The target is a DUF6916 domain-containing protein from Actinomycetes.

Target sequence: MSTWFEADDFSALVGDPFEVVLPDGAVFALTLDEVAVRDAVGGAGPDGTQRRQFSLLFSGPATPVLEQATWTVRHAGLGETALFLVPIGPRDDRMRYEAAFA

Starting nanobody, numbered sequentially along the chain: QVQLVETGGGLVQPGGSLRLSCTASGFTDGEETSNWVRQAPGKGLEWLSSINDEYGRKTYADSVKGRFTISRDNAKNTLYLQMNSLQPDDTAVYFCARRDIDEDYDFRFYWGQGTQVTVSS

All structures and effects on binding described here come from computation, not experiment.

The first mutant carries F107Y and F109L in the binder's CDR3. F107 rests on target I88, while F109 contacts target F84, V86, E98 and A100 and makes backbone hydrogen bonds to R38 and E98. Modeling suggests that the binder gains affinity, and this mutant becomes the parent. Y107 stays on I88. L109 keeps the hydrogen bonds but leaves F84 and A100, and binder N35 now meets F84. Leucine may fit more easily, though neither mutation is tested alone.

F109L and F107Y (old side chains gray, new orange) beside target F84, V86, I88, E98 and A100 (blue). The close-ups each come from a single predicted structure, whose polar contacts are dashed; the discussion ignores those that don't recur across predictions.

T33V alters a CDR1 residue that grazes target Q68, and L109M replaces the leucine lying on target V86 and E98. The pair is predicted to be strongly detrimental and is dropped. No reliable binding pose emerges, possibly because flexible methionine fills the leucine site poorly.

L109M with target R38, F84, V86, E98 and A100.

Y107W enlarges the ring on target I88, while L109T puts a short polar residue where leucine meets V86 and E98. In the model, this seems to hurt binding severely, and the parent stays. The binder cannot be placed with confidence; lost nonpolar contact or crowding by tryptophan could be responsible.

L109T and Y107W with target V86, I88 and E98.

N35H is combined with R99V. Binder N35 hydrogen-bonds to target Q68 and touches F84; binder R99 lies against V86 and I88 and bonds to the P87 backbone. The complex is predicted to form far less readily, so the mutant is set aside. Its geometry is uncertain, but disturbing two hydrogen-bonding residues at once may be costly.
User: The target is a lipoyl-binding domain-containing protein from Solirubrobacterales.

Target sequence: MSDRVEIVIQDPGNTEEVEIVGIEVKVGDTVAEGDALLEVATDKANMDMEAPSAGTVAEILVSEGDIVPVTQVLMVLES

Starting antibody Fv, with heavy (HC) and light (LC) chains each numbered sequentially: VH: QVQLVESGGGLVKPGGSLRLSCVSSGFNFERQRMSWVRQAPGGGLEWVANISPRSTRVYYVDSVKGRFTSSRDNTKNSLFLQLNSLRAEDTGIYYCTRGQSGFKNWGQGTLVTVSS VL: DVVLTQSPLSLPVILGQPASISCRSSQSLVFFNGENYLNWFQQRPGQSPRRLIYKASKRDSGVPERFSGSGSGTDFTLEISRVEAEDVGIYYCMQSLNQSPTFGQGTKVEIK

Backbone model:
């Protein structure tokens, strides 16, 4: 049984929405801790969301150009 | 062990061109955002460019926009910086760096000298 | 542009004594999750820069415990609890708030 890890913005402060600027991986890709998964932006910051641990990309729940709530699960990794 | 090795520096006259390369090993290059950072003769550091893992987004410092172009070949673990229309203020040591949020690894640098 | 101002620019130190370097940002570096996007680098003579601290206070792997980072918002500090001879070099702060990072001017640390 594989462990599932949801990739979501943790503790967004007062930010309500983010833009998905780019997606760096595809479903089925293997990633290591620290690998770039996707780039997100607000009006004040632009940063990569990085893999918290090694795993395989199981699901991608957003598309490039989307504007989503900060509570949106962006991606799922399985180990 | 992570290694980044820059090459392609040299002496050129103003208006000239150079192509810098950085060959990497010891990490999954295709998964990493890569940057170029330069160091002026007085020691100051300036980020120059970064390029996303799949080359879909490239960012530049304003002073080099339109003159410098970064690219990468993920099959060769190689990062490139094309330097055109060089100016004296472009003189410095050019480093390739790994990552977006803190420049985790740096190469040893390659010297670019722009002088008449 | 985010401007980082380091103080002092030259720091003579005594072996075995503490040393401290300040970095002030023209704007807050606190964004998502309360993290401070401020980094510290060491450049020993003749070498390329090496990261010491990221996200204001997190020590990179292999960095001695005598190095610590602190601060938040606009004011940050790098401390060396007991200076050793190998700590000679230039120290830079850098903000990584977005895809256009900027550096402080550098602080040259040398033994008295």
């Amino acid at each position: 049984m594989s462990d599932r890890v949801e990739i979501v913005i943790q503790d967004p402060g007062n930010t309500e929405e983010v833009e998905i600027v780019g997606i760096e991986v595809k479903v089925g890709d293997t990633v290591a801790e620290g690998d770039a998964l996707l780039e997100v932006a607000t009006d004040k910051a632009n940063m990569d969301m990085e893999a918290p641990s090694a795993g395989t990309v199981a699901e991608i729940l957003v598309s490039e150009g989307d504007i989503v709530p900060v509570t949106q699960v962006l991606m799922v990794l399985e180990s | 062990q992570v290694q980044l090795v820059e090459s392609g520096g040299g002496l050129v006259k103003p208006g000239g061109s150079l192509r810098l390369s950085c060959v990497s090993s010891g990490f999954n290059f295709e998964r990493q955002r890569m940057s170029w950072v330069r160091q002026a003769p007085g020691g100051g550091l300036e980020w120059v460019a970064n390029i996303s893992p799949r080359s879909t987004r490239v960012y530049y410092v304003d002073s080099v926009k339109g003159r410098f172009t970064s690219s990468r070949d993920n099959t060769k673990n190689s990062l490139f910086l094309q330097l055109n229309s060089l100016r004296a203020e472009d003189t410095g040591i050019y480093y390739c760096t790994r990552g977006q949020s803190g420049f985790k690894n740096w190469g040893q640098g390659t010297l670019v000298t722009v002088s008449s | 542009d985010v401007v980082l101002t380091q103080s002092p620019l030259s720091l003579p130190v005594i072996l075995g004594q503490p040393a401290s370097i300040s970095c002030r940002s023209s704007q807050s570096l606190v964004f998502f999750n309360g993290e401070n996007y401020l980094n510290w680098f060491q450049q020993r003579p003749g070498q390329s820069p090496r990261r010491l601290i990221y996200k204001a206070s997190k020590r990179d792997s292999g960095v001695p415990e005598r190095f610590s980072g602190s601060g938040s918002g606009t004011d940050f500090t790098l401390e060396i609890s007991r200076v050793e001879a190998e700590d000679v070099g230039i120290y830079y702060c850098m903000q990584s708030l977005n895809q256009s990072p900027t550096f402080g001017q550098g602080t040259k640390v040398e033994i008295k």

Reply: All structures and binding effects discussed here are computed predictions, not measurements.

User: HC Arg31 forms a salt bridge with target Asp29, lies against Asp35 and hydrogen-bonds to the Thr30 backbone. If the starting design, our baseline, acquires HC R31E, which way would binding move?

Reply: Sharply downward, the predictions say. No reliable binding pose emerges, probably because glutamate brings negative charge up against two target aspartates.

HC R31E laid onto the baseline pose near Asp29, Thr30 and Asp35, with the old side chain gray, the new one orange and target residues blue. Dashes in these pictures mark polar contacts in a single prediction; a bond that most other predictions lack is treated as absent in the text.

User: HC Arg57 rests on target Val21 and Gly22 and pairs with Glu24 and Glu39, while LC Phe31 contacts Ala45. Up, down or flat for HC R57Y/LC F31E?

____

→ Description of the task
Reproduce each line from the records that contains the word "rests".

→ Answer to the problem
The first mutant carries F107Y and F109L in the binder's CDR3. F107 rests on target I88, while F109 contacts target F84, V86, E98 and A100 and makes backbone hydrogen bonds to R38 and E98. Modeling suggests that the binder gains affinity, and this mutant becomes the parent. Y107 stays on I88. L109 keeps the hydrogen bonds but leaves F84 and A100, and binder N35 now meets F84. Leucine may fit more easily, though neither mutation is tested alone.
User: HC Arg57 rests on target Val21 and Gly22 and pairs with Glu24 and Glu39, while LC Phe31 contacts Ala45. Up, down or flat for HC R57Y/LC F31E?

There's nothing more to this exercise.